Except as a writing sample to help you become a staff writer,
you're not supposed to admit you have a pilot script. Those are
sold off the pitch, and it's very difficult without being a proven
showrunner. The reason a pilot script can't really convince anyone
you're a series showrunner is one script doesn't prove you can
write a script that's just as good for the next episode in only
one week and do so week after week. Feature scripts don't have
that problem. Nobody need worry if you can write the sequel.
The protocol with feature scripts is to ask at the end of
the meeting if they'd like your agent to send it over. If you
offer to hand it over yourself during the meeting that's getting
pretty familiar unless you're pitching to friends. But again,
it depends. If you're pitching to an actor you want to attach
or to a friend of a producer maybe you do want to hand it to
them yourself on the spot.
If you don't have an agent then any prodco or studio should
insist you sign a waiver first before the meeting. You don't
need an agent to pitch animation, but it helps. Other genres
almost require an agent. If you can't get an agent it's unlikely
you can get a prodco either. Having an agent says a professional
thinks 10% of you is worth more than zero dollars.

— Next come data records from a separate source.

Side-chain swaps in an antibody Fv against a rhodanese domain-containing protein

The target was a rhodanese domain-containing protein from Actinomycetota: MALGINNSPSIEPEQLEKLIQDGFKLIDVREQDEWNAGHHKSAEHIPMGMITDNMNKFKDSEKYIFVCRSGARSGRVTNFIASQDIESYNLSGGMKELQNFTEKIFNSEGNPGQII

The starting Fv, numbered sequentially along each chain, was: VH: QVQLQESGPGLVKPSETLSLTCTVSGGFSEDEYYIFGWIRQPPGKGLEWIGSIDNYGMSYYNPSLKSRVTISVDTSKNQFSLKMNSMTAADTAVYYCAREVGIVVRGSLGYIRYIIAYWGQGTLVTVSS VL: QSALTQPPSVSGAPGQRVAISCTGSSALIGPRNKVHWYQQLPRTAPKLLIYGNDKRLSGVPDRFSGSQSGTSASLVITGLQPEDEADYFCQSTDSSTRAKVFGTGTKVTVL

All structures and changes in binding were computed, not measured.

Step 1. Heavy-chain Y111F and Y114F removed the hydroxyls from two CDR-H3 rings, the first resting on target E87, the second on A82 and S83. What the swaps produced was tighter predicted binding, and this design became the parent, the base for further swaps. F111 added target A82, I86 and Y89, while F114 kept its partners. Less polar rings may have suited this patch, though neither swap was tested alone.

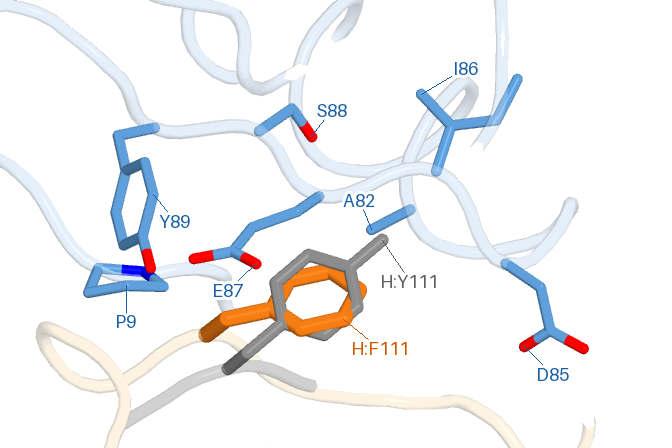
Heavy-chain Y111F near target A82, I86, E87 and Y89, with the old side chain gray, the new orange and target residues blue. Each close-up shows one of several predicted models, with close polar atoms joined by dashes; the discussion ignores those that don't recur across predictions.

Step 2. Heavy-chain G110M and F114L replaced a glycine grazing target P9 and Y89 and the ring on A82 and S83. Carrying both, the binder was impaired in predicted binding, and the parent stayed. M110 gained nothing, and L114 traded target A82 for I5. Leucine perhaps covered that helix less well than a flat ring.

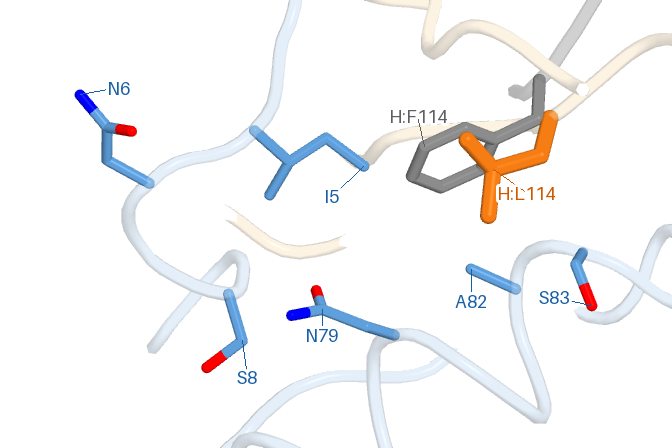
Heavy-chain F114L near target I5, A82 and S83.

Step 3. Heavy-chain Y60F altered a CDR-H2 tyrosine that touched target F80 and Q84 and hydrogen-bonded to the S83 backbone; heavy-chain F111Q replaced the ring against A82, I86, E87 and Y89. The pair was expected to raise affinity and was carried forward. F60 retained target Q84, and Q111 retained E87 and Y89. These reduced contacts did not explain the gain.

A treatment is one to two pages, no more. Describe what's
unique about each of the characters and give a story synopsis
including the ending. Whether to provide a treatment depends.
Try to find out if they like leave-behinds. Avoid going over
one page. Keep it light.
Your pitch is your actual presentation, that is, yourself.
What sells an idea is the pitch, or even just the title. For
instance, the title "It Came From Earth", a parody
of the "It Came from Mars" movies of the fifties, was
enough to sell a feature at DreamWorks Animation recently. That
idea was pitched at the end during what-else-have-you-got after
the creator struck out with the idea that they had prepared.